Description of the task » In your copy, repeat each record exactly and include no pictures.

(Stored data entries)
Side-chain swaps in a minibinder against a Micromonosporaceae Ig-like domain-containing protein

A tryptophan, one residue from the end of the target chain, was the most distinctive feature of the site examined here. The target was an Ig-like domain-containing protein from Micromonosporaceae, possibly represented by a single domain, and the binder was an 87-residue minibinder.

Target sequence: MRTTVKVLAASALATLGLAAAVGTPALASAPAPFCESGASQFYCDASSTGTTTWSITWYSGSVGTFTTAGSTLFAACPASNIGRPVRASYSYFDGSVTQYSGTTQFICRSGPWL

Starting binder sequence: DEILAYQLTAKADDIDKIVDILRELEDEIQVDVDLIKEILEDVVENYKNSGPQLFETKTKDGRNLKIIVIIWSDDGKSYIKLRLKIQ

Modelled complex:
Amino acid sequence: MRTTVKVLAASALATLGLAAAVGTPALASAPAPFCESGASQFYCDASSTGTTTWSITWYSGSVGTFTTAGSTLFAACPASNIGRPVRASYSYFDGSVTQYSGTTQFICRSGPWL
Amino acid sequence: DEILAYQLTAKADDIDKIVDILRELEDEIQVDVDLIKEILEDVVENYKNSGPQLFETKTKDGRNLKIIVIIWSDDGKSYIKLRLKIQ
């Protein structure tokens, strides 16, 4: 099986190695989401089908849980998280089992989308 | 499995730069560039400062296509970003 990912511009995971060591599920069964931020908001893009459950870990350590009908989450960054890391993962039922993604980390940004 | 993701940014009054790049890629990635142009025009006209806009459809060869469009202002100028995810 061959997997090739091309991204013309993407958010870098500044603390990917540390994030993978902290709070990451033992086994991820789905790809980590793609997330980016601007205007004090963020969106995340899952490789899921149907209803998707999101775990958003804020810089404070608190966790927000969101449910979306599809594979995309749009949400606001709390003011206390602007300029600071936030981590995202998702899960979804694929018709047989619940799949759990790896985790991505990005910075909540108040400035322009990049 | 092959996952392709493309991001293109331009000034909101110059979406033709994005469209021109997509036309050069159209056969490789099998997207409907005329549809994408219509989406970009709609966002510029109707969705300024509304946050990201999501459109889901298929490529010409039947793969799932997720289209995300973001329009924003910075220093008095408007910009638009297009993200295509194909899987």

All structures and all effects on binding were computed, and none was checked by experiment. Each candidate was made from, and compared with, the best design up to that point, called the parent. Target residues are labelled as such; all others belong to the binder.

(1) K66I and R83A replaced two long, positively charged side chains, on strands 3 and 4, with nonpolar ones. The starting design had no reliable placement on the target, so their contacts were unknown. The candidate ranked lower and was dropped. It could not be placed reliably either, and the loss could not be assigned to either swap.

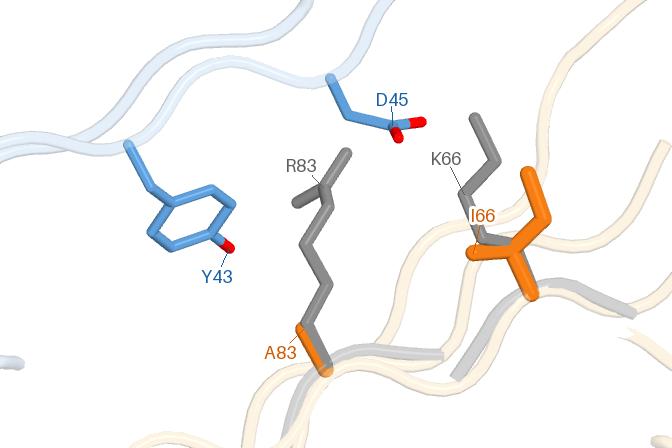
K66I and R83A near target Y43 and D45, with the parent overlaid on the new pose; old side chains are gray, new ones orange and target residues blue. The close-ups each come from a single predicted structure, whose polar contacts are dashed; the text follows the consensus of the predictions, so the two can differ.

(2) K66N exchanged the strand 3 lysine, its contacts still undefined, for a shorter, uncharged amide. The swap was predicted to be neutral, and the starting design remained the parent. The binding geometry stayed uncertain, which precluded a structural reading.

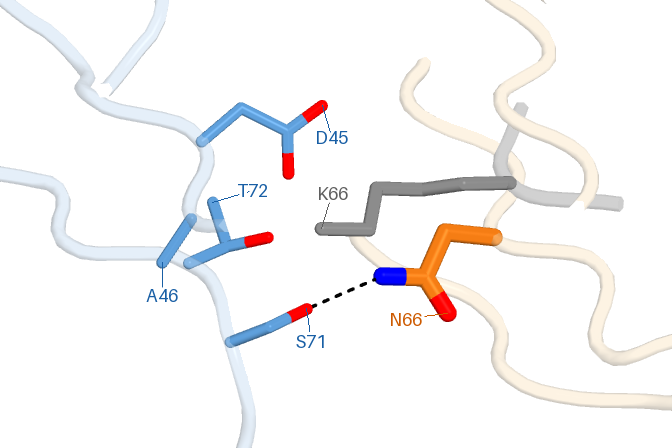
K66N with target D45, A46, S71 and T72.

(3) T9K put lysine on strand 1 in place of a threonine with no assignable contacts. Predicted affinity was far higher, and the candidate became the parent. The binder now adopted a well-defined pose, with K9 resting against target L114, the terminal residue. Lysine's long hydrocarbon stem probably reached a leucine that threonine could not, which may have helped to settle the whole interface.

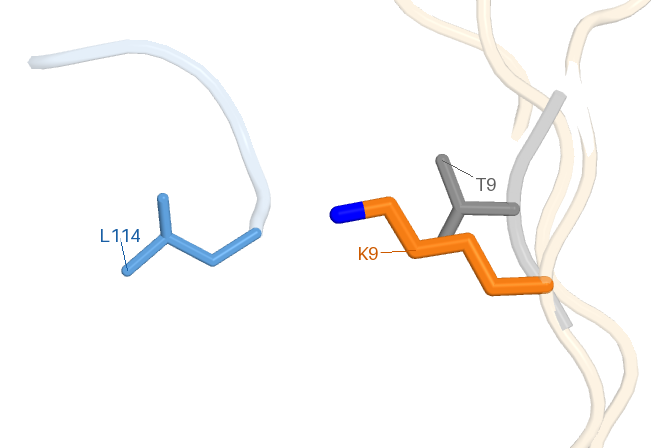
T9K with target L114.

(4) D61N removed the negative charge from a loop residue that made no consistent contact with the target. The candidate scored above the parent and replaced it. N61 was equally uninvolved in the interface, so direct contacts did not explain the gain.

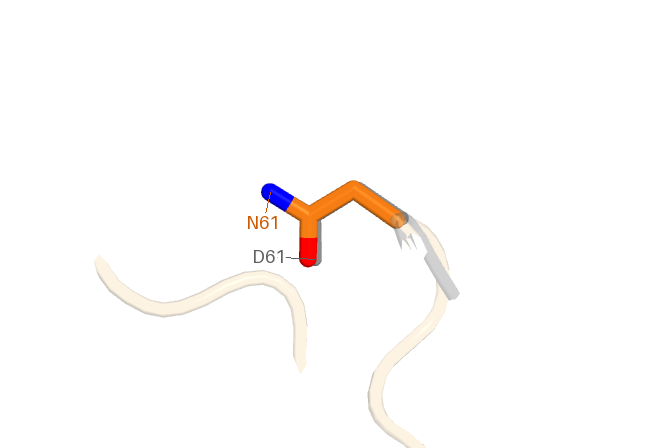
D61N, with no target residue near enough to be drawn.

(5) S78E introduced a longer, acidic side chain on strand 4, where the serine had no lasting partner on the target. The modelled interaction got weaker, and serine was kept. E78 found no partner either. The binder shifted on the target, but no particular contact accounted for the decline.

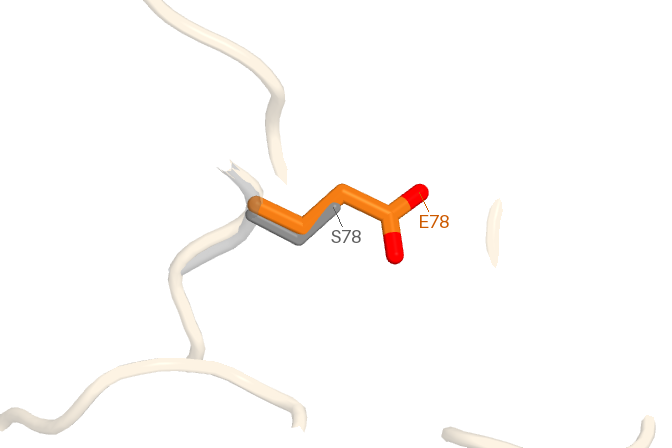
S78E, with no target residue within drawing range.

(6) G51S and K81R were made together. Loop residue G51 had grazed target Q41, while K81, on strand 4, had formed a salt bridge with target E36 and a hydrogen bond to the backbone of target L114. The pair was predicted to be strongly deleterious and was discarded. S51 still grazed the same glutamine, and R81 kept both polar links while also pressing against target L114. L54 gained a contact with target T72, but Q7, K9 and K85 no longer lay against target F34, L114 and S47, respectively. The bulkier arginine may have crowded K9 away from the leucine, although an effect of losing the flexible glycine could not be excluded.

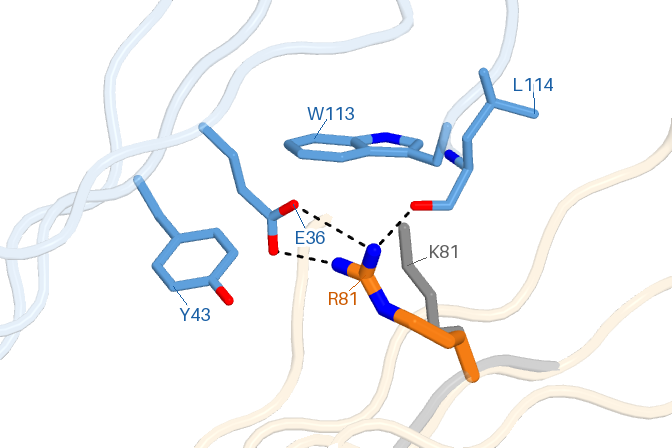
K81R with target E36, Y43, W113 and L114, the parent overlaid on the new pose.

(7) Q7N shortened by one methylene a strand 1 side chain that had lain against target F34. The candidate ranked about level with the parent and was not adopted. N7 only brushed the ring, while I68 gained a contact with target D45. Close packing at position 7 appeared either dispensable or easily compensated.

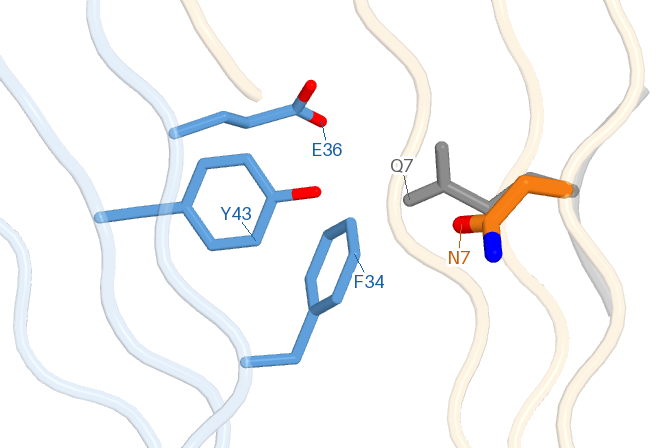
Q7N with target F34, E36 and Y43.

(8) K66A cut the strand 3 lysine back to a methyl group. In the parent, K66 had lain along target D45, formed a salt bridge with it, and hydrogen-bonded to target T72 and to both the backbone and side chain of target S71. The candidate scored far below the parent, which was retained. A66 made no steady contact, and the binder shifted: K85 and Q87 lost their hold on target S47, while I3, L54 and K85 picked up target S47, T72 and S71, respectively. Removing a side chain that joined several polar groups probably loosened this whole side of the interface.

Solution to the problem »
Side-chain swaps in a minibinder against a Micromonosporaceae Ig-like domain-containing protein

A tryptophan, one residue from the end of the target chain, was the most distinctive feature of the site examined here. The target was an Ig-like domain-containing protein from Micromonosporaceae, possibly represented by a single domain, and the binder was an 87-residue minibinder.

Target sequence: MRTTVKVLAASALATLGLAAAVGTPALASAPAPFCESGASQFYCDASSTGTTTWSITWYSGSVGTFTTAGSTLFAACPASNIGRPVRASYSYFDGSVTQYSGTTQFICRSGPWL

Starting binder sequence: DEILAYQLTAKADDIDKIVDILRELEDEIQVDVDLIKEILEDVVENYKNSGPQLFETKTKDGRNLKIIVIIWSDDGKSYIKLRLKIQ

Modelled complex:
Amino acid sequence: MRTTVKVLAASALATLGLAAAVGTPALASAPAPFCESGASQFYCDASSTGTTTWSITWYSGSVGTFTTAGSTLFAACPASNIGRPVRASYSYFDGSVTQYSGTTQFICRSGPWL
Amino acid sequence: DEILAYQLTAKADDIDKIVDILRELEDEIQVDVDLIKEILEDVVENYKNSGPQLFETKTKDGRNLKIIVIIWSDDGKSYIKLRLKIQ
């Protein structure tokens, strides 16, 4: 099986190695989401089908849980998280089992989308 | 499995730069560039400062296509970003 990912511009995971060591599920069964931020908001893009459950870990350590009908989450960054890391993962039922993604980390940004 | 993701940014009054790049890629990635142009025009006209806009459809060869469009202002100028995810 061959997997090739091309991204013309993407958010870098500044603390990917540390994030993978902290709070990451033992086994991820789905790809980590793609997330980016601007205007004090963020969106995340899952490789899921149907209803998707999101775990958003804020810089404070608190966790927000969101449910979306599809594979995309749009949400606001709390003011206390602007300029600071936030981590995202998702899960979804694929018709047989619940799949759990790896985790991505990005910075909540108040400035322009990049 | 092959996952392709493309991001293109331009000034909101110059979406033709994005469209021109997509036309050069159209056969490789099998997207409907005329549809994408219509989406970009709609966002510029109707969705300024509304946050990201999501459109889901298929490529010409039947793969799932997720289209995300973001329009924003910075220093008095408007910009638009297009993200295509194909899987």

All structures and all effects on binding were computed, and none was checked by experiment. Each candidate was made from, and compared with, the best design up to that point, called the parent. Target residues are labelled as such; all others belong to the binder.

(1) K66I and R83A replaced two long, positively charged side chains, on strands 3 and 4, with nonpolar ones. The starting design had no reliable placement on the target, so their contacts were unknown. The candidate ranked lower and was dropped. It could not be placed reliably either, and the loss could not be assigned to either swap.

K66I and R83A near target Y43 and D45, with the parent overlaid on the new pose; old side chains are gray, new ones orange and target residues blue. The close-ups each come from a single predicted structure, whose polar contacts are dashed; the text follows the consensus of the predictions, so the two can differ.

(2) K66N exchanged the strand 3 lysine, its contacts still undefined, for a shorter, uncharged amide. The swap was predicted to be neutral, and the starting design remained the parent. The binding geometry stayed uncertain, which precluded a structural reading.

K66N with target D45, A46, S71 and T72.

(3) T9K put lysine on strand 1 in place of a threonine with no assignable contacts. Predicted affinity was far higher, and the candidate became the parent. The binder now adopted a well-defined pose, with K9 resting against target L114, the terminal residue. Lysine's long hydrocarbon stem probably reached a leucine that threonine could not, which may have helped to settle the whole interface.

T9K with target L114.

(4) D61N removed the negative charge from a loop residue that made no consistent contact with the target. The candidate scored above the parent and replaced it. N61 was equally uninvolved in the interface, so direct contacts did not explain the gain.

D61N, with no target residue near enough to be drawn.

(5) S78E introduced a longer, acidic side chain on strand 4, where the serine had no lasting partner on the target. The modelled interaction got weaker, and serine was kept. E78 found no partner either. The binder shifted on the target, but no particular contact accounted for the decline.

S78E, with no target residue within drawing range.

(6) G51S and K81R were made together. Loop residue G51 had grazed target Q41, while K81, on strand 4, had formed a salt bridge with target E36 and a hydrogen bond to the backbone of target L114. The pair was predicted to be strongly deleterious and was discarded. S51 still grazed the same glutamine, and R81 kept both polar links while also pressing against target L114. L54 gained a contact with target T72, but Q7, K9 and K85 no longer lay against target F34, L114 and S47, respectively. The bulkier arginine may have crowded K9 away from the leucine, although an effect of losing the flexible glycine could not be excluded.

K81R with target E36, Y43, W113 and L114, the parent overlaid on the new pose.

(7) Q7N shortened by one methylene a strand 1 side chain that had lain against target F34. The candidate ranked about level with the parent and was not adopted. N7 only brushed the ring, while I68 gained a contact with target D45. Close packing at position 7 appeared either dispensable or easily compensated.

Q7N with target F34, E36 and Y43.

(8) K66A cut the strand 3 lysine back to a methyl group. In the parent, K66 had lain along target D45, formed a salt bridge with it, and hydrogen-bonded to target T72 and to both the backbone and side chain of target S71. The candidate scored far below the parent, which was retained. A66 made no steady contact, and the binder shifted: K85 and Q87 lost their hold on target S47, while I3, L54 and K85 picked up target S47, T72 and S71, respectively. Removing a side chain that joined several polar groups probably loosened this whole side of the interface.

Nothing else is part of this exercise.